● Your instructions: Copy each record exactly as it reads, leaving out any pictures it holds.

[Dataset excerpts]

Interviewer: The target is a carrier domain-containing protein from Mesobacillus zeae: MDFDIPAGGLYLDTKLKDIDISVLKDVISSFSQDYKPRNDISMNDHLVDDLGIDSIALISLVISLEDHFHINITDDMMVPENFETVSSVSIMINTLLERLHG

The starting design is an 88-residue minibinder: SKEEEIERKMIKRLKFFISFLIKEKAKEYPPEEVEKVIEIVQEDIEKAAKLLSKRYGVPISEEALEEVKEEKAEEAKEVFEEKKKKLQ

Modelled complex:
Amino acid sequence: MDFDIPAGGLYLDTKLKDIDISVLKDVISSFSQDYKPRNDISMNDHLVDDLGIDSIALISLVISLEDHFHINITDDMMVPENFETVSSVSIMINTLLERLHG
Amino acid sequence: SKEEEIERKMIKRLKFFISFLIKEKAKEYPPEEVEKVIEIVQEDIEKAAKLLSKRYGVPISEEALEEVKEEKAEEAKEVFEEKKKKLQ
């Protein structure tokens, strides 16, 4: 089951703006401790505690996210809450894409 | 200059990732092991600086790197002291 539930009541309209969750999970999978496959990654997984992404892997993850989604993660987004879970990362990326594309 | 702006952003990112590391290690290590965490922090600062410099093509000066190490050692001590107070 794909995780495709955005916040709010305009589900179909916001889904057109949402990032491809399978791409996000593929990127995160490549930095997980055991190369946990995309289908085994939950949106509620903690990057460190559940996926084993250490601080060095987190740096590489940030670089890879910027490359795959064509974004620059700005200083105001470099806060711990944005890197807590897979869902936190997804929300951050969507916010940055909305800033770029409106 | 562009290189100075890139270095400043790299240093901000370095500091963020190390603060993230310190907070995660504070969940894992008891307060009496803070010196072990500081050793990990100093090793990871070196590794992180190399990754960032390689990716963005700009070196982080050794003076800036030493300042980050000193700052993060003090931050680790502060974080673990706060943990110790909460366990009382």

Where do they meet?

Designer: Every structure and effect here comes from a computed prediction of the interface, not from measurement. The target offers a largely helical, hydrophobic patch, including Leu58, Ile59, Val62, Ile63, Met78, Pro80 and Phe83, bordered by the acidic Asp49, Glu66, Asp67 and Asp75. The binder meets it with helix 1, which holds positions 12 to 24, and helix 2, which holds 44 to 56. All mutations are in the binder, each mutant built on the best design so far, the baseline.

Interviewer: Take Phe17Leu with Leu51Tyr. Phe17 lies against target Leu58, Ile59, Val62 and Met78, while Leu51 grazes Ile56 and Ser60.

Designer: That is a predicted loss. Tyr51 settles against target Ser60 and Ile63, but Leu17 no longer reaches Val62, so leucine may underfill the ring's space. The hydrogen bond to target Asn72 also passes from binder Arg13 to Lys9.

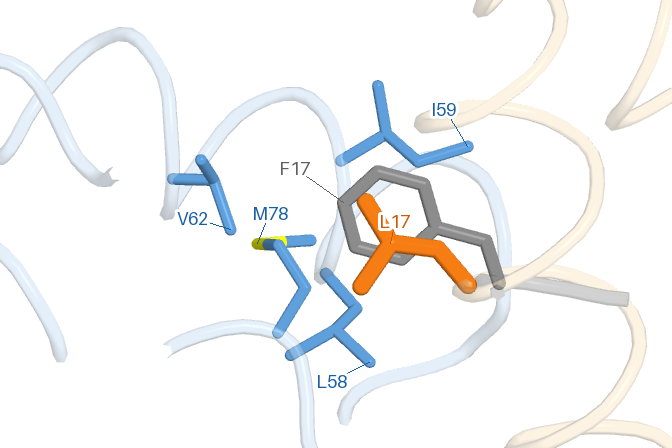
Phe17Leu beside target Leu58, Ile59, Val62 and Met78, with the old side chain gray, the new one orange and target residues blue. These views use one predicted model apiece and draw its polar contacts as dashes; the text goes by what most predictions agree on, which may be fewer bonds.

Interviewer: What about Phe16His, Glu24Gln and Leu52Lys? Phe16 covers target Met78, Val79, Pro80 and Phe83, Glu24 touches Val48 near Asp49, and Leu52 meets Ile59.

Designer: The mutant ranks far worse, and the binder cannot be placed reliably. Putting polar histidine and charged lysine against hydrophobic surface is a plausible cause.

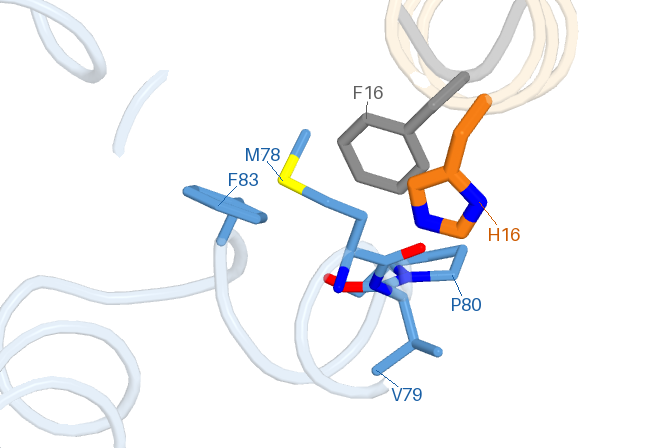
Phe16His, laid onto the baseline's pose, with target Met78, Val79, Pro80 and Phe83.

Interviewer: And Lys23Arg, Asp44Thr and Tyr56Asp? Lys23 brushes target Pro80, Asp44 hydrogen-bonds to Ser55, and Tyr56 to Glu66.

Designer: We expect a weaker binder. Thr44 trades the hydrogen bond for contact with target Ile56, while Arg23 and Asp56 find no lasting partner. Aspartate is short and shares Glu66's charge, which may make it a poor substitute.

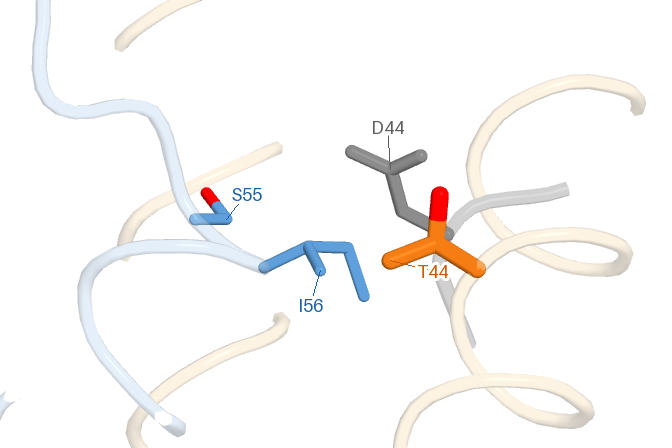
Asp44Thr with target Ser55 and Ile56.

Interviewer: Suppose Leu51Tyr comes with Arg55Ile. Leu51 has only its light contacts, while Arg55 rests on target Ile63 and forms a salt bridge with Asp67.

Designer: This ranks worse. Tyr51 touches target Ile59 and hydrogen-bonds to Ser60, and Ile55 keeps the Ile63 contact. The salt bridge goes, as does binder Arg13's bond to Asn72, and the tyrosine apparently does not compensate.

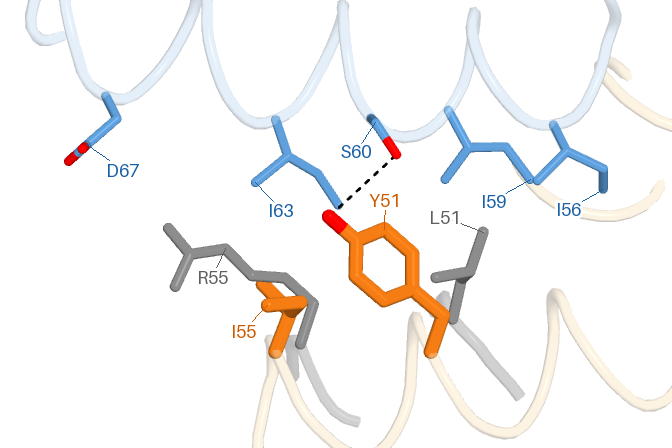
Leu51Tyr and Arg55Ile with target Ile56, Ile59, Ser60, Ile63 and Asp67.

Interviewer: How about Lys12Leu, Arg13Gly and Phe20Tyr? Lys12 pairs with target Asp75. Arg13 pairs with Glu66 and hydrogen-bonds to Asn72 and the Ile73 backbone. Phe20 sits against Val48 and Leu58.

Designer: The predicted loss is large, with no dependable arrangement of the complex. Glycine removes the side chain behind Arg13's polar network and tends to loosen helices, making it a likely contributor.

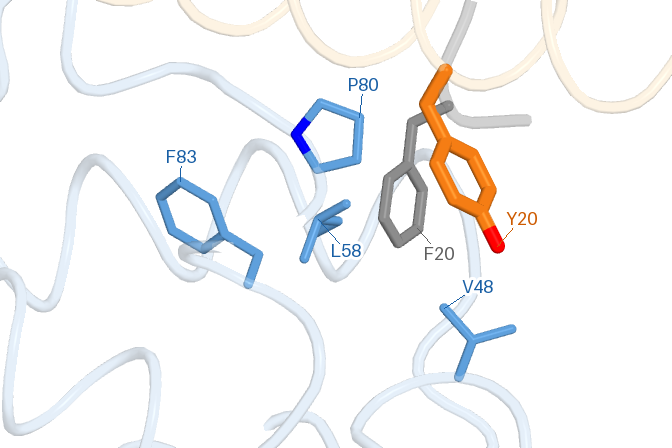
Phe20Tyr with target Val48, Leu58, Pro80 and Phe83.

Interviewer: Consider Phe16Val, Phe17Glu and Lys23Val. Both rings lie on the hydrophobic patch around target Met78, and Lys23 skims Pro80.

● Result for this exercise:
Interviewer: The target is a carrier domain-containing protein from Mesobacillus zeae: MDFDIPAGGLYLDTKLKDIDISVLKDVISSFSQDYKPRNDISMNDHLVDDLGIDSIALISLVISLEDHFHINITDDMMVPENFETVSSVSIMINTLLERLHG

The starting design is an 88-residue minibinder: SKEEEIERKMIKRLKFFISFLIKEKAKEYPPEEVEKVIEIVQEDIEKAAKLLSKRYGVPISEEALEEVKEEKAEEAKEVFEEKKKKLQ

Modelled complex:
Amino acid sequence: MDFDIPAGGLYLDTKLKDIDISVLKDVISSFSQDYKPRNDISMNDHLVDDLGIDSIALISLVISLEDHFHINITDDMMVPENFETVSSVSIMINTLLERLHG
Amino acid sequence: SKEEEIERKMIKRLKFFISFLIKEKAKEYPPEEVEKVIEIVQEDIEKAAKLLSKRYGVPISEEALEEVKEEKAEEAKEVFEEKKKKLQ
């Protein structure tokens, strides 16, 4: 089951703006401790505690996210809450894409 | 200059990732092991600086790197002291 539930009541309209969750999970999978496959990654997984992404892997993850989604993660987004879970990362990326594309 | 702006952003990112590391290690290590965490922090600062410099093509000066190490050692001590107070 794909995780495709955005916040709010305009589900179909916001889904057109949402990032491809399978791409996000593929990127995160490549930095997980055991190369946990995309289908085994939950949106509620903690990057460190559940996926084993250490601080060095987190740096590489940030670089890879910027490359795959064509974004620059700005200083105001470099806060711990944005890197807590897979869902936190997804929300951050969507916010940055909305800033770029409106 | 562009290189100075890139270095400043790299240093901000370095500091963020190390603060993230310190907070995660504070969940894992008891307060009496803070010196072990500081050793990990100093090793990871070196590794992180190399990754960032390689990716963005700009070196982080050794003076800036030493300042980050000193700052993060003090931050680790502060974080673990706060943990110790909460366990009382």

Where do they meet?

Designer: Every structure and effect here comes from a computed prediction of the interface, not from measurement. The target offers a largely helical, hydrophobic patch, including Leu58, Ile59, Val62, Ile63, Met78, Pro80 and Phe83, bordered by the acidic Asp49, Glu66, Asp67 and Asp75. The binder meets it with helix 1, which holds positions 12 to 24, and helix 2, which holds 44 to 56. All mutations are in the binder, each mutant built on the best design so far, the baseline.

Interviewer: Take Phe17Leu with Leu51Tyr. Phe17 lies against target Leu58, Ile59, Val62 and Met78, while Leu51 grazes Ile56 and Ser60.

Designer: That is a predicted loss. Tyr51 settles against target Ser60 and Ile63, but Leu17 no longer reaches Val62, so leucine may underfill the ring's space. The hydrogen bond to target Asn72 also passes from binder Arg13 to Lys9.

Phe17Leu beside target Leu58, Ile59, Val62 and Met78, with the old side chain gray, the new one orange and target residues blue. These views use one predicted model apiece and draw its polar contacts as dashes; the text goes by what most predictions agree on, which may be fewer bonds.

Interviewer: What about Phe16His, Glu24Gln and Leu52Lys? Phe16 covers target Met78, Val79, Pro80 and Phe83, Glu24 touches Val48 near Asp49, and Leu52 meets Ile59.

Designer: The mutant ranks far worse, and the binder cannot be placed reliably. Putting polar histidine and charged lysine against hydrophobic surface is a plausible cause.

Phe16His, laid onto the baseline's pose, with target Met78, Val79, Pro80 and Phe83.

Interviewer: And Lys23Arg, Asp44Thr and Tyr56Asp? Lys23 brushes target Pro80, Asp44 hydrogen-bonds to Ser55, and Tyr56 to Glu66.

Designer: We expect a weaker binder. Thr44 trades the hydrogen bond for contact with target Ile56, while Arg23 and Asp56 find no lasting partner. Aspartate is short and shares Glu66's charge, which may make it a poor substitute.

Asp44Thr with target Ser55 and Ile56.

Interviewer: Suppose Leu51Tyr comes with Arg55Ile. Leu51 has only its light contacts, while Arg55 rests on target Ile63 and forms a salt bridge with Asp67.

Designer: This ranks worse. Tyr51 touches target Ile59 and hydrogen-bonds to Ser60, and Ile55 keeps the Ile63 contact. The salt bridge goes, as does binder Arg13's bond to Asn72, and the tyrosine apparently does not compensate.

Leu51Tyr and Arg55Ile with target Ile56, Ile59, Ser60, Ile63 and Asp67.

Interviewer: How about Lys12Leu, Arg13Gly and Phe20Tyr? Lys12 pairs with target Asp75. Arg13 pairs with Glu66 and hydrogen-bonds to Asn72 and the Ile73 backbone. Phe20 sits against Val48 and Leu58.

Designer: The predicted loss is large, with no dependable arrangement of the complex. Glycine removes the side chain behind Arg13's polar network and tends to loosen helices, making it a likely contributor.

Phe20Tyr with target Val48, Leu58, Pro80 and Phe83.

Interviewer: Consider Phe16Val, Phe17Glu and Lys23Val. Both rings lie on the hydrophobic patch around target Met78, and Lys23 skims Pro80.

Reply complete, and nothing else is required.